Obviously, when you have multiple teens and little time, you’re only going to get so deep into their backstories and growth. However, I couldn’t help but feel that something was missing from the leads’ development because while the story was built up to have them confront their flaws, it ultimately doesn’t lead to many fleshed-out resolutions.
Take Brooklynn, the lifestyle streamer with millions of followers, for example. (Minor spoilers!) When we meet her, she is eager to document her trip but anxious about her falling follower count. (This is relevant to today and sets up a strong character that kids can relate to). After someone steals her phone, however, she gets even more stressed because her online popularity is literally out of her hands. When she tracks down the culprit, she is understandably angry. But after finding out their motivation for taking her phone and spending some time alone, she cools down, makes up with the phone thief, and jokes about making a new video.
The character arcs — even when they follow a more expected path — feel somewhat unfinished or overly simplistic by the end.
Resolving Brooklynn’s flaw this way doesn’t feel satisfying because she never confronts its root — her need to be liked by people online — by instead pivoting toward her forgiveness of someone else and pushing the social media plotline to the side. And this isn’t the only time the character arcs — even when they follow a more expected path — feel somewhat unfinished or overly simplistic by the end. Kids likely won’t mind this, but adults will notice that many of the characters have basic identities that could have been more interesting had they contained an additional layer or two. Perhaps in a second season, Camp Cretaceous will make its characters feel more complete — but by the end of Season 1, their traits and conflicts are left patched-up rather than fully realized.

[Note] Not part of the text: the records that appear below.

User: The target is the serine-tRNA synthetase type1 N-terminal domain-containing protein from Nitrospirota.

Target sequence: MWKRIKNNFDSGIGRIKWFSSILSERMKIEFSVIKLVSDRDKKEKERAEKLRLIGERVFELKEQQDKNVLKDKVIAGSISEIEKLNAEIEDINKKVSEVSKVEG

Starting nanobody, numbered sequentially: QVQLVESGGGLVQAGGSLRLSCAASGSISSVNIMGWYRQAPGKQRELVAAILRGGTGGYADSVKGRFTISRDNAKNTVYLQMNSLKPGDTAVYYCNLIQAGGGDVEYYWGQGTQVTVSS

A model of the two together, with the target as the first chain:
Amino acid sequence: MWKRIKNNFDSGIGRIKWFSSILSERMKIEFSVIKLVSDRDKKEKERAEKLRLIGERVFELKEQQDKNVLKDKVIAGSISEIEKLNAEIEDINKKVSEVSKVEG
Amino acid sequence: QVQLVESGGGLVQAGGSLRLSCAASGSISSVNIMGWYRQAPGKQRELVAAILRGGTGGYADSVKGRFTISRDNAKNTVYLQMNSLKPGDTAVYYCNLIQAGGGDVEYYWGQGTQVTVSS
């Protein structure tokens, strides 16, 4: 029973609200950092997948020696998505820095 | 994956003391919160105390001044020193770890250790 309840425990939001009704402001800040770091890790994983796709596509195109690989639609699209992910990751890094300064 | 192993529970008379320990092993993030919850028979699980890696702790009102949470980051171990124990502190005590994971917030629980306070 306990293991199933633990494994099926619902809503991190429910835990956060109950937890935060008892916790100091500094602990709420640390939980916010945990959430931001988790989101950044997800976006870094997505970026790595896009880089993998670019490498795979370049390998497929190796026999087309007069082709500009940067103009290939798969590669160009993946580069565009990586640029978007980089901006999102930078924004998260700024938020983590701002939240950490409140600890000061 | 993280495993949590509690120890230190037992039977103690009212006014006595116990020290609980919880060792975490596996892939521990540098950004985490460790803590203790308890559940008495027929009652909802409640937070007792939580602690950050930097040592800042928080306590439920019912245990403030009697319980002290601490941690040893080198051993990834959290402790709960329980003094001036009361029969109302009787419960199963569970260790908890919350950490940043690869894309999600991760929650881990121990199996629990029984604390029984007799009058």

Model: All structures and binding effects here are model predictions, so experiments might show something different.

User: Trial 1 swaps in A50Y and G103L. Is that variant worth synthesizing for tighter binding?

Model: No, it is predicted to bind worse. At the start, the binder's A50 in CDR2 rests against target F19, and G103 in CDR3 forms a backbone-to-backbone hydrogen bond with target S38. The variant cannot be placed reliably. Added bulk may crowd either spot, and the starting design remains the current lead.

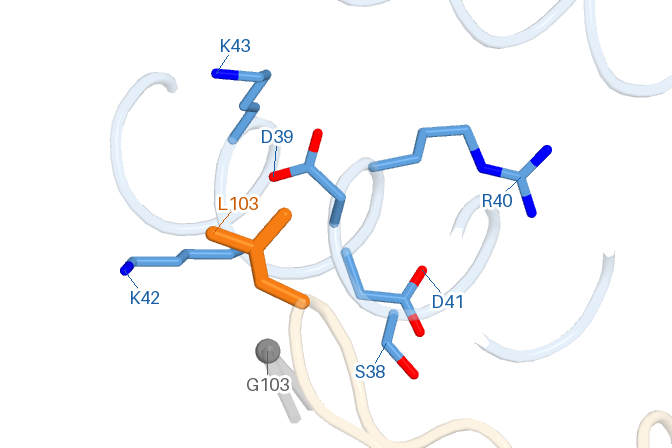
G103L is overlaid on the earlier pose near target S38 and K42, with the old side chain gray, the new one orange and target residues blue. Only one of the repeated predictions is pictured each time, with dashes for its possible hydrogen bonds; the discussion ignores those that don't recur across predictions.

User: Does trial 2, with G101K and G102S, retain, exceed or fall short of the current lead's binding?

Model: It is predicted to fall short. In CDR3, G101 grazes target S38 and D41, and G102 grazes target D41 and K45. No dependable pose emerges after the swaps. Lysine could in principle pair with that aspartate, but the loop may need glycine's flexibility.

While I didn’t connect to the entire cast of characters like I had wanted to, Darius remains the most relatable and likable — which is welcome because he is the most prominent character of the bunch. Unlike the other kids, he wasn’t offered a place at Camp Cretaceous because of reasons like money or fame and instead had to work his way there. This — in combination with his touching personal connection to the place that is slowly revealed — is something viewers of all ages can appreciate.

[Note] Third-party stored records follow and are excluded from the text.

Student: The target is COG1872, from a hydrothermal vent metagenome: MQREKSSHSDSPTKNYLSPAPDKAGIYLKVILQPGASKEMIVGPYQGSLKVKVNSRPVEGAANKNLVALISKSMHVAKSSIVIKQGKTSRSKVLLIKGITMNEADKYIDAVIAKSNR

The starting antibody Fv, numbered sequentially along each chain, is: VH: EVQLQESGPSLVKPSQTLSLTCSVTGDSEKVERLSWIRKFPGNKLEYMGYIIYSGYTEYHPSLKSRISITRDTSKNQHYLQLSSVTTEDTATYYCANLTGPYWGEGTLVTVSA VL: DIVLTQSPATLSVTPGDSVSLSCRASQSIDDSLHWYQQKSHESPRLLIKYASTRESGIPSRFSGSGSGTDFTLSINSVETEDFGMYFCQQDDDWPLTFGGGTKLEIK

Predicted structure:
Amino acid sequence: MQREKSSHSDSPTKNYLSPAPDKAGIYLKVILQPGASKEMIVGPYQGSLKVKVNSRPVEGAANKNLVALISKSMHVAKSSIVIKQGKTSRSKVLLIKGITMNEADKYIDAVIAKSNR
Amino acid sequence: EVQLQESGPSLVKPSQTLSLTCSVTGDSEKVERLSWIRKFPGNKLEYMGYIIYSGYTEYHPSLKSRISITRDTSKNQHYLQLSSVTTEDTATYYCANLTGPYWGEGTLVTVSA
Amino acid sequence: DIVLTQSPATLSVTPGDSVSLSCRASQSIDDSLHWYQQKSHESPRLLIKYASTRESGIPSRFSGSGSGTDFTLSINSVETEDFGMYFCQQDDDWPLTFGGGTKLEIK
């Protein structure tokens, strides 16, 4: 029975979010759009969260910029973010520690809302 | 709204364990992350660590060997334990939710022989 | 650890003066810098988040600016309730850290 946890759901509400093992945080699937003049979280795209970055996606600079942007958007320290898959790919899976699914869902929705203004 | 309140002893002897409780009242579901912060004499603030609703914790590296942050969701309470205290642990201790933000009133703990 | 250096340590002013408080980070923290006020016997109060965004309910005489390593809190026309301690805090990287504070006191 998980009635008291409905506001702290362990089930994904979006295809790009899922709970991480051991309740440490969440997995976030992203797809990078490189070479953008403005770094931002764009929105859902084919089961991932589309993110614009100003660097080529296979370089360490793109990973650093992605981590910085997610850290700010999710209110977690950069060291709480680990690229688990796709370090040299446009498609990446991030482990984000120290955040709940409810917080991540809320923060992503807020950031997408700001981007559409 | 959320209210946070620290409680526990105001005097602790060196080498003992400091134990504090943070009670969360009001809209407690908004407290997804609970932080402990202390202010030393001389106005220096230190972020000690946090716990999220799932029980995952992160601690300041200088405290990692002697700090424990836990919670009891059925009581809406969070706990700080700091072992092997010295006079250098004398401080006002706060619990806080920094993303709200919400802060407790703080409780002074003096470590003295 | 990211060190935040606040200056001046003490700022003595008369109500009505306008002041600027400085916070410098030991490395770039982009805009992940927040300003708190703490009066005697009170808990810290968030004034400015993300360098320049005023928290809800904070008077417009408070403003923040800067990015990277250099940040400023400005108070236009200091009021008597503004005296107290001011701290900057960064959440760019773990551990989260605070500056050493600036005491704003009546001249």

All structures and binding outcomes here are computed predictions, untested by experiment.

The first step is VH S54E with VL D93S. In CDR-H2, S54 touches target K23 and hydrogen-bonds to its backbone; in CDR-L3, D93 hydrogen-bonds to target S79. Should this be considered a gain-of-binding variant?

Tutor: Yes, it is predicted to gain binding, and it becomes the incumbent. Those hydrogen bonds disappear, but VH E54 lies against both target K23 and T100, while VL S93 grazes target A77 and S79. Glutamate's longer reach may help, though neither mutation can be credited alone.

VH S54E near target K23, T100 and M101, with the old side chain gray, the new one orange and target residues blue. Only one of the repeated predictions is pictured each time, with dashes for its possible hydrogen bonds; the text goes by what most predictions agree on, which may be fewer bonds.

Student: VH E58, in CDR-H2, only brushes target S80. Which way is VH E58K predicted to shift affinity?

Other aspects of the show I enjoyed included the lush scenery in bioluminescent caves and over the mountains at sunset; the creative “camera angles” from those within Darius’ VR game to the ones panning over the excitement; and the overarching snappy sense of adventure.
This spirited romp through the jungle will surprise and delight the young audience it was designed for. So while it probably isn’t worth going out of your way to watch on your own, it’s likely that you’ll still enjoy the brisk adventure when you sit down to stream it with the rest of the family.
How to watch: Jurassic World: Camp Cretaceous is now streaming on Netflix.